大教育家孔子认为学习本身应该是充满乐趣的,“学而时习之,不亦说乎?”(《论语·学而》)孔子认为学习有三境界,“知之者不如好之者,好之者不如乐之者。”由“知之”向“好之”的转变是由外向内的一个重要转变,学习不再是对外在知识的探求,而是发自内心的需求。而由“好之”向“乐之”的升华意味着只有由“好”最终达于“乐”,才能使外在的知识变为内在的生命体验,才能使外在的规范最终内化为心灵的满足。[6]
《吕氏春秋·诬徒》从心理学角度研究了乐商的教育思想,“人之情不能乐其所不安,不能得其所不乐。为之而乐矣,奚待贤者,虽不肖者犹若劝之;为之而苦矣,奚待不肖者,虽贤者独不能久。反诸人情,则得所以劝学矣。”[7]快乐情绪有利于提高学生学习积极性。如果人不能从心理上把学习当作一件乐事,即使是贤者亦不能持久地坚持下去。
汉代的刘安也主张学习应是快乐的,他认为:“故同味而嗜厚膊者,必其甘之者也;同师而超群者,必其乐之者也。弗甘弗乐而能为表者,未之闻也”[8]。只有以学为乐,才能成为同辈中的佼佼者。
北宋教育家程颢、程颐也曾提到这样的乐商教育理念:“学至于乐则成矣。笃信好学,未知自得之为乐。好之者,如游他人园圃;乐之者,则已物尔。”[9]朱熹深化了孔子“学而时习之,不亦说乎”的思想,认为:“习,鸟数飞也。说,喜意也。既学而又时习之,则所学者熟,而中心喜悦,其进自不能已矣。”[10]

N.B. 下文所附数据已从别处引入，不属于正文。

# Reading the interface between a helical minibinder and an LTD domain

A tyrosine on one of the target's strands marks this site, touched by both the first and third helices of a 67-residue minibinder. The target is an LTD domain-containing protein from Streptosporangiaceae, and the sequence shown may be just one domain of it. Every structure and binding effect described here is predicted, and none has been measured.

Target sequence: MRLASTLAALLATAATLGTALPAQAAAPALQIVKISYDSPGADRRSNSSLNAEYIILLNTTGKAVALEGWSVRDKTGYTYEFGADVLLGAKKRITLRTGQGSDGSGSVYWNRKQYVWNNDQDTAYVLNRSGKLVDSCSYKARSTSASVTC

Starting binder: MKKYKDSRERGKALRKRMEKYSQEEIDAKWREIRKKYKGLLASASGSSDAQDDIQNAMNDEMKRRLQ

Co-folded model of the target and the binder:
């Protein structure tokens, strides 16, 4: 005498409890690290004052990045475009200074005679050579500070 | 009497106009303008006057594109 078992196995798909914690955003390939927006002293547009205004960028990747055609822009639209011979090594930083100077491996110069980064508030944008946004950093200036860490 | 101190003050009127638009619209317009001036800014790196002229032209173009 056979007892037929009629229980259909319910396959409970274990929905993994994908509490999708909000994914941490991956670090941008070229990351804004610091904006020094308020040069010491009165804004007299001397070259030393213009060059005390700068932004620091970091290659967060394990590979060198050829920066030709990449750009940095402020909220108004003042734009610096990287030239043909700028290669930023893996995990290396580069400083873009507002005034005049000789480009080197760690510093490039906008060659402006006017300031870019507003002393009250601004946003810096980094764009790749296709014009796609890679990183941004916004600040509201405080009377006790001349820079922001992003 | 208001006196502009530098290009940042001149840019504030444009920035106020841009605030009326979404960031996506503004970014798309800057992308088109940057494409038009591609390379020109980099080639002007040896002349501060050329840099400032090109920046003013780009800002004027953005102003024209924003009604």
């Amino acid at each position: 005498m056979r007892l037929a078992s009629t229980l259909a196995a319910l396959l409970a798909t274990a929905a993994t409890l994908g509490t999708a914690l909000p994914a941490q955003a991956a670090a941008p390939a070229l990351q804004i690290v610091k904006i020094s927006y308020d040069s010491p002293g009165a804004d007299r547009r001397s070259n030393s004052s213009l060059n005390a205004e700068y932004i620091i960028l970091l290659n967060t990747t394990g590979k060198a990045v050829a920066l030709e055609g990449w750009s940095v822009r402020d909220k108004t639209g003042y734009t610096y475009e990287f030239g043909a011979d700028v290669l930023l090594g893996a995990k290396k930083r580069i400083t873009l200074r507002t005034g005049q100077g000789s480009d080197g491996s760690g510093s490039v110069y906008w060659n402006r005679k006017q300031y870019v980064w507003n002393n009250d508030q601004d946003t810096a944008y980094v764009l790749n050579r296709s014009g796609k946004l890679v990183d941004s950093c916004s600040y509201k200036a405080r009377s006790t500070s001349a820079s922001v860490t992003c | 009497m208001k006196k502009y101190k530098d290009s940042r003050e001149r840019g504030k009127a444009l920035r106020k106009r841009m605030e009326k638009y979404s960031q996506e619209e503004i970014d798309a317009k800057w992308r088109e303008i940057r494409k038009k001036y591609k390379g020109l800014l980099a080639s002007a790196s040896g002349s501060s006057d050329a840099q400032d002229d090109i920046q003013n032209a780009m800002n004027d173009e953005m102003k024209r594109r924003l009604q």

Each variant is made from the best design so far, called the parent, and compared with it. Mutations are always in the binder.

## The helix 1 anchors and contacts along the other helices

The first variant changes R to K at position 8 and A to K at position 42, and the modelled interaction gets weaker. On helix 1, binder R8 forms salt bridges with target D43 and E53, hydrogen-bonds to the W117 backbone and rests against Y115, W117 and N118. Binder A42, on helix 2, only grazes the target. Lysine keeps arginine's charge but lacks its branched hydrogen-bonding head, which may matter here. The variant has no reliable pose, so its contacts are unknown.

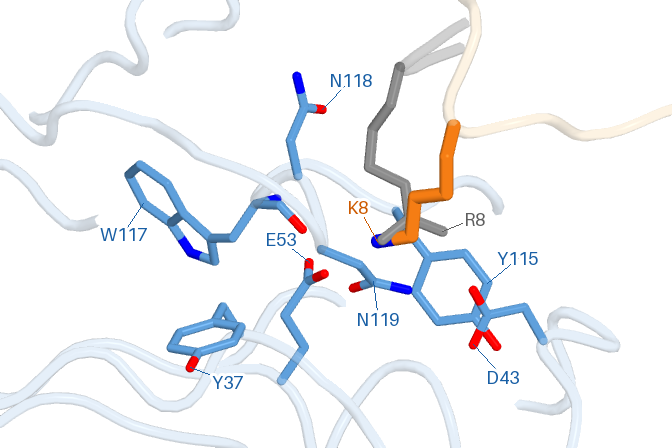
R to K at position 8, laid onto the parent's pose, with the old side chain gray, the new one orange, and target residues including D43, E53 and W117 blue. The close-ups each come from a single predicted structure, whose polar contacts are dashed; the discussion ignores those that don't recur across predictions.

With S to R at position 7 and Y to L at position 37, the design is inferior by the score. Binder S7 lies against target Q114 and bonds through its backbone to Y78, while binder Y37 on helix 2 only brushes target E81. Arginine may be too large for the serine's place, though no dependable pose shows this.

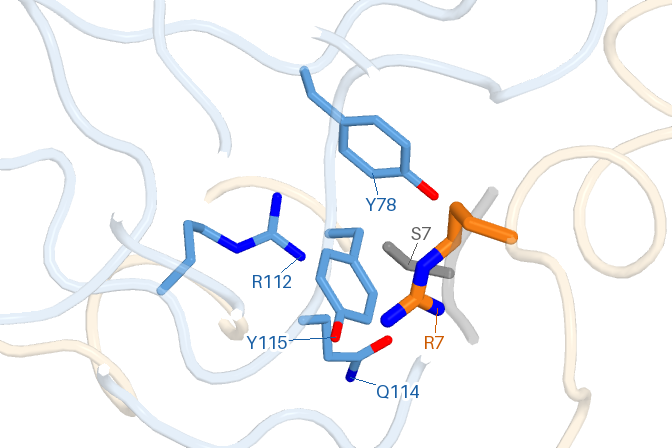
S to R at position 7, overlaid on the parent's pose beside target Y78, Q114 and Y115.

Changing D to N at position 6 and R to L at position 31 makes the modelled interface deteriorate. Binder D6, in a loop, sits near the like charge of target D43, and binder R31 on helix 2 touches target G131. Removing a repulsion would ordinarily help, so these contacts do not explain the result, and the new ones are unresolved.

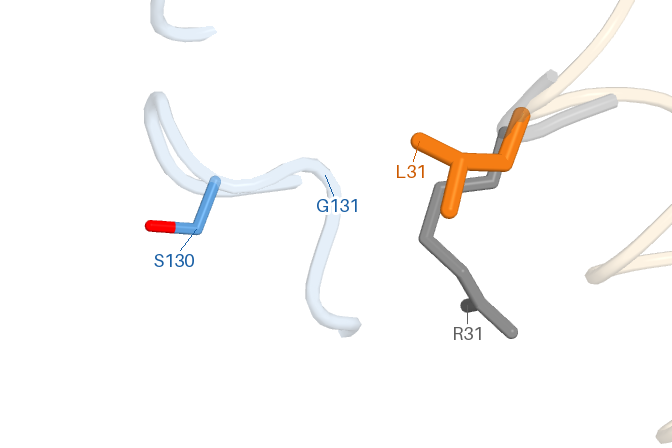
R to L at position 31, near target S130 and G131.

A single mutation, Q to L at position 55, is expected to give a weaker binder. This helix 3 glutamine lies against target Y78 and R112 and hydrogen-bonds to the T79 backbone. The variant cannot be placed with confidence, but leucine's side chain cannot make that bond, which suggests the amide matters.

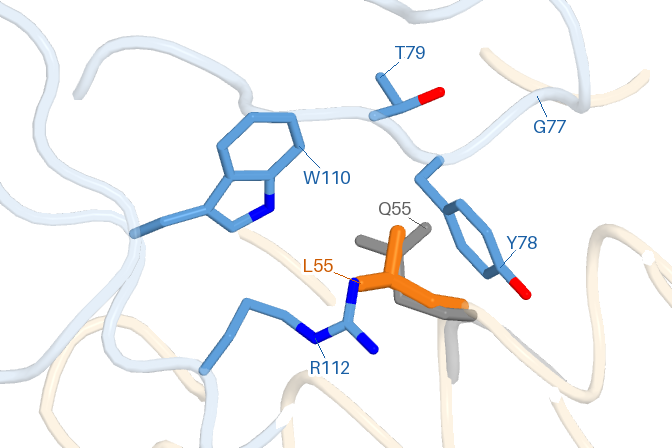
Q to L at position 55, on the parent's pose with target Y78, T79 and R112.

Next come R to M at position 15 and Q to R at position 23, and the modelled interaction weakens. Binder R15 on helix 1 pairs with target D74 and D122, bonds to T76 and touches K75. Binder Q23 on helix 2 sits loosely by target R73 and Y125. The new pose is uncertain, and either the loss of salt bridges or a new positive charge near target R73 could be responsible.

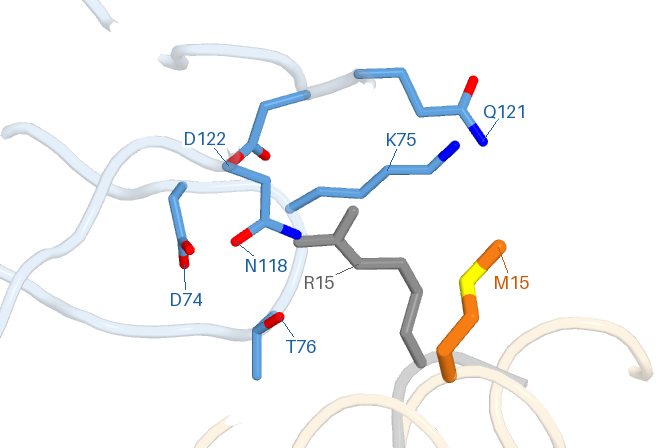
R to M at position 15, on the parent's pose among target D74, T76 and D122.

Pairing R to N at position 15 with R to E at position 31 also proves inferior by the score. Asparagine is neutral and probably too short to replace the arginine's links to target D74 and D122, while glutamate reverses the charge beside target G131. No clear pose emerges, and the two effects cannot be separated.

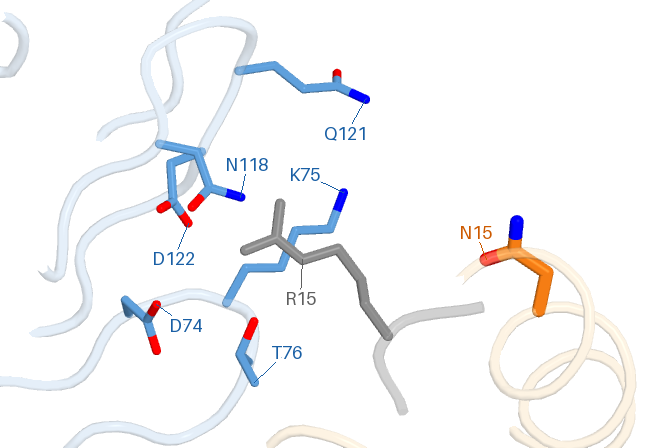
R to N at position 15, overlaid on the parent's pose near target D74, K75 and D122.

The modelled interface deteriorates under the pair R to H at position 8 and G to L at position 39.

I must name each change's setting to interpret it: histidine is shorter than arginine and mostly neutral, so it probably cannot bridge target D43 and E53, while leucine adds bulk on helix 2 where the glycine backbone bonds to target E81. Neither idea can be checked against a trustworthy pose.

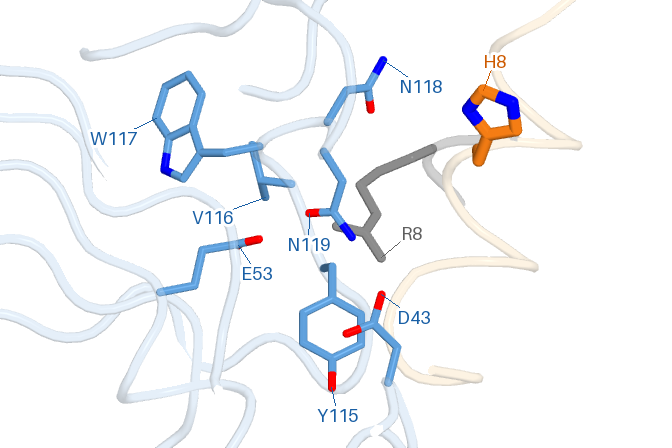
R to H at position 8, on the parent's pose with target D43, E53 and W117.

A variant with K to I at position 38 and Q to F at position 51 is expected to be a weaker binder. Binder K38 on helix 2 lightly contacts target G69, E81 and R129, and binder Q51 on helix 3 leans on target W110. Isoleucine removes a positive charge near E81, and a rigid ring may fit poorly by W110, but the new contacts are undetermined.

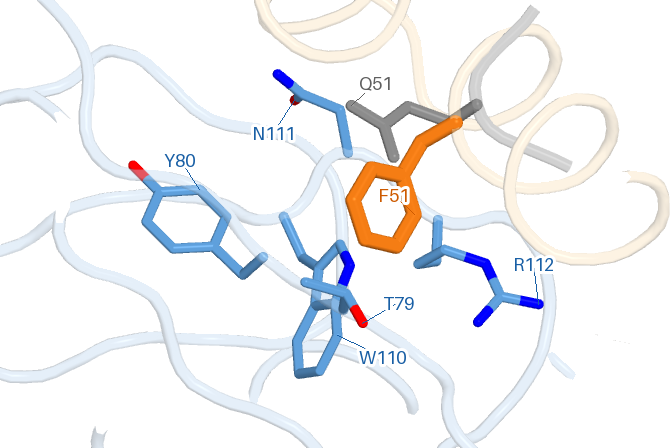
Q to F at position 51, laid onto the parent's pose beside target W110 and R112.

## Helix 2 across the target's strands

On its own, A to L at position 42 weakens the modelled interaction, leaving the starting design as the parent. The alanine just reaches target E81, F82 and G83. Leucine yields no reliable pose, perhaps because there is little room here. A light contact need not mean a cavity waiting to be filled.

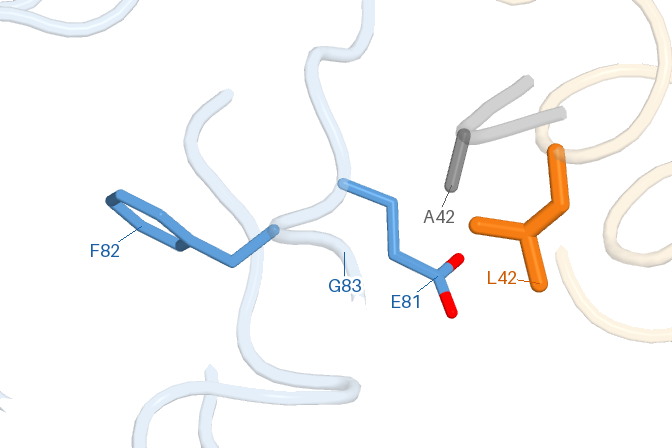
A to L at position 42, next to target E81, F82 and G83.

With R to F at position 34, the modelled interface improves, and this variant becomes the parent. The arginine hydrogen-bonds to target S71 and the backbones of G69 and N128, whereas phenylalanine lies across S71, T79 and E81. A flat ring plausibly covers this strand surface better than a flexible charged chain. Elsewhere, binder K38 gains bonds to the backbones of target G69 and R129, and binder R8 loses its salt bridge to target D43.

明代的思想家教育家王守仁主张“寓教于乐”,他认为:“大抵童子之情,乐嬉游而惮拘检,如草木之始萌芽,舒畅之则条达,摧挠之则衰萎。今教童子,毕使其趋向鼓舞,中心喜悦,则其进自不能已。”[11]即教育方法须顺应童子年龄特征,尊重儿童兴趣,采取愉悦儿童身心的教育方式,儿童才能在学习中体验到快乐,以至于“其进自不能已”。
清代的教育家王心斋把学习视为天下最快乐的事,他还著有《乐学歌》:“人心本自乐,自将私欲缚。私欲一萌时,良知还自觉。一觉便消除,人心依旧乐。乐是乐此学,学是学此乐。不乐不是学,不学不是乐。乐便然后学,学便然后乐。乐是学,学是乐。呜呼!天下之乐,何知此学;天下之学,何如此乐?”[12]

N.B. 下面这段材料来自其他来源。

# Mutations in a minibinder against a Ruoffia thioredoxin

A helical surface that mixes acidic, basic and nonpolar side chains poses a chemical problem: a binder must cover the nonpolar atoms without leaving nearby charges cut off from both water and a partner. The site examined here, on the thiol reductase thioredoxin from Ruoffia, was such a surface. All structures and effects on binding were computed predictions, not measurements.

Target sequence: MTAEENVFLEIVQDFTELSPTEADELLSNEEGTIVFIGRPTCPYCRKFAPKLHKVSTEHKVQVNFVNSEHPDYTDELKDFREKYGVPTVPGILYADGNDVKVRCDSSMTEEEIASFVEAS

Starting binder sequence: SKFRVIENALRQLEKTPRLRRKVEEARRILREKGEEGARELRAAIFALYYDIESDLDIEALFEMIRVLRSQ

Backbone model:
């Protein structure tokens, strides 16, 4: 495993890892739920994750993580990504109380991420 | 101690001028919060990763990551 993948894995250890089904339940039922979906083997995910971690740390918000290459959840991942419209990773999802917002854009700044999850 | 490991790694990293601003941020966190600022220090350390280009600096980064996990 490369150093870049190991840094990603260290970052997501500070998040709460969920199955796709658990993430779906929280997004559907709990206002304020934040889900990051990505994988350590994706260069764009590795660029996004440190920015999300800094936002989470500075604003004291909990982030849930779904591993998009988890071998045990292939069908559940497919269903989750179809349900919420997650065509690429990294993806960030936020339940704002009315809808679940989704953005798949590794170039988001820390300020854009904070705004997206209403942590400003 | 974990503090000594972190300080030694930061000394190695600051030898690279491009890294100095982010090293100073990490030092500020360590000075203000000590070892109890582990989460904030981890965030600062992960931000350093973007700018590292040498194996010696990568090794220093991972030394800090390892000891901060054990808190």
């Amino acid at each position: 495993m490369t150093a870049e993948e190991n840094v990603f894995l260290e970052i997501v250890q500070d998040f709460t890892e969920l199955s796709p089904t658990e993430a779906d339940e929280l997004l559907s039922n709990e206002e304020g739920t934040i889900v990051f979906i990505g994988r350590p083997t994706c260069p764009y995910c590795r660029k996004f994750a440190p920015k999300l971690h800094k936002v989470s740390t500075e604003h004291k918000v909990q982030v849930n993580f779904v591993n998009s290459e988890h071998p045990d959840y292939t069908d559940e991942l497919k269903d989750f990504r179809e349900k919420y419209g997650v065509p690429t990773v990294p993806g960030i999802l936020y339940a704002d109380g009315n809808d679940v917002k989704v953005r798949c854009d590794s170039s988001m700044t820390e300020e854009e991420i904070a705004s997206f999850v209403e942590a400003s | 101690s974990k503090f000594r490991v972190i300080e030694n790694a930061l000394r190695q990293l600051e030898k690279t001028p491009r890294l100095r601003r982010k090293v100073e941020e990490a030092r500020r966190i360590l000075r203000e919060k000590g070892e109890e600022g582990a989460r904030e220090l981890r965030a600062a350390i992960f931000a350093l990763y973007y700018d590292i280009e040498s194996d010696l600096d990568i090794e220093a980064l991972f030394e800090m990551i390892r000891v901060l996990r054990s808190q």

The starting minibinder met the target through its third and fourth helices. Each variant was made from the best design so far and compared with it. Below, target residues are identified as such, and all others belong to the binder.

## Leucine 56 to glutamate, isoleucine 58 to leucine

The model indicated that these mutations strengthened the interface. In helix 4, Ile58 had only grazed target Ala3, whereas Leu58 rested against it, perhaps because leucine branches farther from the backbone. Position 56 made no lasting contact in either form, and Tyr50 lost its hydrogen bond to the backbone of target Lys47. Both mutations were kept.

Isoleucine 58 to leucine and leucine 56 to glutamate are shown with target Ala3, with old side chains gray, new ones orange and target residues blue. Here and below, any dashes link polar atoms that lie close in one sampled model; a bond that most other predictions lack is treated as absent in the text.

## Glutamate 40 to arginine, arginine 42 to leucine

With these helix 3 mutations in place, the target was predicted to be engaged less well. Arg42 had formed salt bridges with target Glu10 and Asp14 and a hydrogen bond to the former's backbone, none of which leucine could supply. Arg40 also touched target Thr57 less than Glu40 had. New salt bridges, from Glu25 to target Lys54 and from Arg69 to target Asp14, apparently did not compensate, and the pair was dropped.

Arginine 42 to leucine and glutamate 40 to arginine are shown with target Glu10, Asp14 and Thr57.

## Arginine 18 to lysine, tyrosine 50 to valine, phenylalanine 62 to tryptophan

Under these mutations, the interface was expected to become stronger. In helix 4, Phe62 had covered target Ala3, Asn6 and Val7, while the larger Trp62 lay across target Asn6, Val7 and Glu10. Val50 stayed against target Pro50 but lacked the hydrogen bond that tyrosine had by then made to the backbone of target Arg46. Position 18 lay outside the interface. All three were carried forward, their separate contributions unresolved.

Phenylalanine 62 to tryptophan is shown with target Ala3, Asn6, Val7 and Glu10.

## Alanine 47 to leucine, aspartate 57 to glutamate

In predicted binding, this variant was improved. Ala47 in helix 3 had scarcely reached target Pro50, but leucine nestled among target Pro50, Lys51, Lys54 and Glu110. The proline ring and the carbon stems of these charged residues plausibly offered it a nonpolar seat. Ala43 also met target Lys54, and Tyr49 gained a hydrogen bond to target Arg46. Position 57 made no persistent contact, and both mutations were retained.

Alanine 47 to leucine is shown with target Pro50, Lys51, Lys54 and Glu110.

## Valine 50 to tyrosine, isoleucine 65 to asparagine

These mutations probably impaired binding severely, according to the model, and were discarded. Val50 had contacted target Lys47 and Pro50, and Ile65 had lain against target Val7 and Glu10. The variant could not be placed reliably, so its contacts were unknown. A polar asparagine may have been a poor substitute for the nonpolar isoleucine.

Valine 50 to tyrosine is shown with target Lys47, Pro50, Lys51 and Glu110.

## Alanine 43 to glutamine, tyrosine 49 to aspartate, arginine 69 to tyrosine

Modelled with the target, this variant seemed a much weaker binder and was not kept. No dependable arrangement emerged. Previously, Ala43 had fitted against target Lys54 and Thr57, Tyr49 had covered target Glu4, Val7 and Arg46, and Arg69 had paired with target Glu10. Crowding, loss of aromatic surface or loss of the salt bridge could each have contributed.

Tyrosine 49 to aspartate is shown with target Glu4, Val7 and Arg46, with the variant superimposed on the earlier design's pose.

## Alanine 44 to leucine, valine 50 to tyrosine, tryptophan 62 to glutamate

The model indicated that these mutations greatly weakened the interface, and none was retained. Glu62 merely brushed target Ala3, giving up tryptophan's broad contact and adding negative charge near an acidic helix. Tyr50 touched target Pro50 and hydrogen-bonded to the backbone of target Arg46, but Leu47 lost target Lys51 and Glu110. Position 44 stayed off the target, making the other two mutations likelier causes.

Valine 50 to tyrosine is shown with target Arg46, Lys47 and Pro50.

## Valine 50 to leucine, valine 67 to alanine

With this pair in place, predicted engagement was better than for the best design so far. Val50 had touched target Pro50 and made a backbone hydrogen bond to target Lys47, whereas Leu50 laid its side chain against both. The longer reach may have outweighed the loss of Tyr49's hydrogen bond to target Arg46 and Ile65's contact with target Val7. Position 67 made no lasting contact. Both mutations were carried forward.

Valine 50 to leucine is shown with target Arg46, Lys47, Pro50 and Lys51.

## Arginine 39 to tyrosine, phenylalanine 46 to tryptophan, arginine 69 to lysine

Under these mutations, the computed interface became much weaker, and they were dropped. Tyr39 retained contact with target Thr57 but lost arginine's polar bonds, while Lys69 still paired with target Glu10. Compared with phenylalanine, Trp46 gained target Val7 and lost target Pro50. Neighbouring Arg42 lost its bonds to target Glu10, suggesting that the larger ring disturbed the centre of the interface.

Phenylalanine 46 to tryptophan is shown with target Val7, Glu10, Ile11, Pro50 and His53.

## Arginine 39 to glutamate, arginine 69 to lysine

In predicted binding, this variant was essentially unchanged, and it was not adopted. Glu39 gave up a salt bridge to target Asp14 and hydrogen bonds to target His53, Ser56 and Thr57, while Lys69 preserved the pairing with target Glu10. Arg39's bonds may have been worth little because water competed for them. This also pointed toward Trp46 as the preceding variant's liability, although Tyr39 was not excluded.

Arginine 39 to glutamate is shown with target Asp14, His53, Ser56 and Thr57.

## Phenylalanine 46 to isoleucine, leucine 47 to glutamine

到近现代,随着心理学在教学领域里的逐步应用,乐商教育理念被更多的教育家所重视。梁启超针对传统教育的弊端,提出趣味教育,鼓励从事教育事业的人,应该把教育看作唯一有趣味的工作。教育家蔡元培特别重视教学法的改革以促使学生快乐学习,他批评当时的教育说:察我们教书,并不是像注水入瓶一样,注满了就算完事,最重要的是引起学生读书的兴味。
鲁迅先生尖锐地抨击了当时封建私塾教育扼杀儿童天性的现象,认为那种死谈书,毫无乐趣可言,只能使儿童成为呆头呆脑不大言笑的小老头,是对儿童天性的摧残。他明确提出教育应该给予学生乐趣,“凡嗜好的读书,能够手不释卷的原因也就是这样。他在每一叶里,都得着深厚的趣味,自然也可以扩大精神,增加知识的……嗜好的读书,本人自然并不计及那些,就如游公园似的,随随便便去,因为随随便便,所以不吃力,因为不吃力,所以会觉得有趣。”[13]
教育家陶行知,讥讽旧学校的教学是教师“教死书、教书死、死教书”,学生则“读死书、读书死、死读书”,提倡儿童“眼睛、双手、头脑、嘴、空间和时间”大解放,主张教、学、做合一;同时提出了“处处是创造之地,天天是创造之时,人人是创造之人”的创造教育理论,将“乐学”与创造联系起来,进一步深化乐学思想。
著名的幼儿教育家陈鹤琴先生在其教育实践中概括出的“活教育”原则丰富了乐商教育思想的实践,他认为:凡是儿童自己能够做的,应该让他们自己做。凡是儿童自己能够想的,你应该让他自己想。你要儿童怎样做,就应当让儿童怎样学。鼓励儿童去发现他自己的世界,积极的鼓励,胜于消极的制裁。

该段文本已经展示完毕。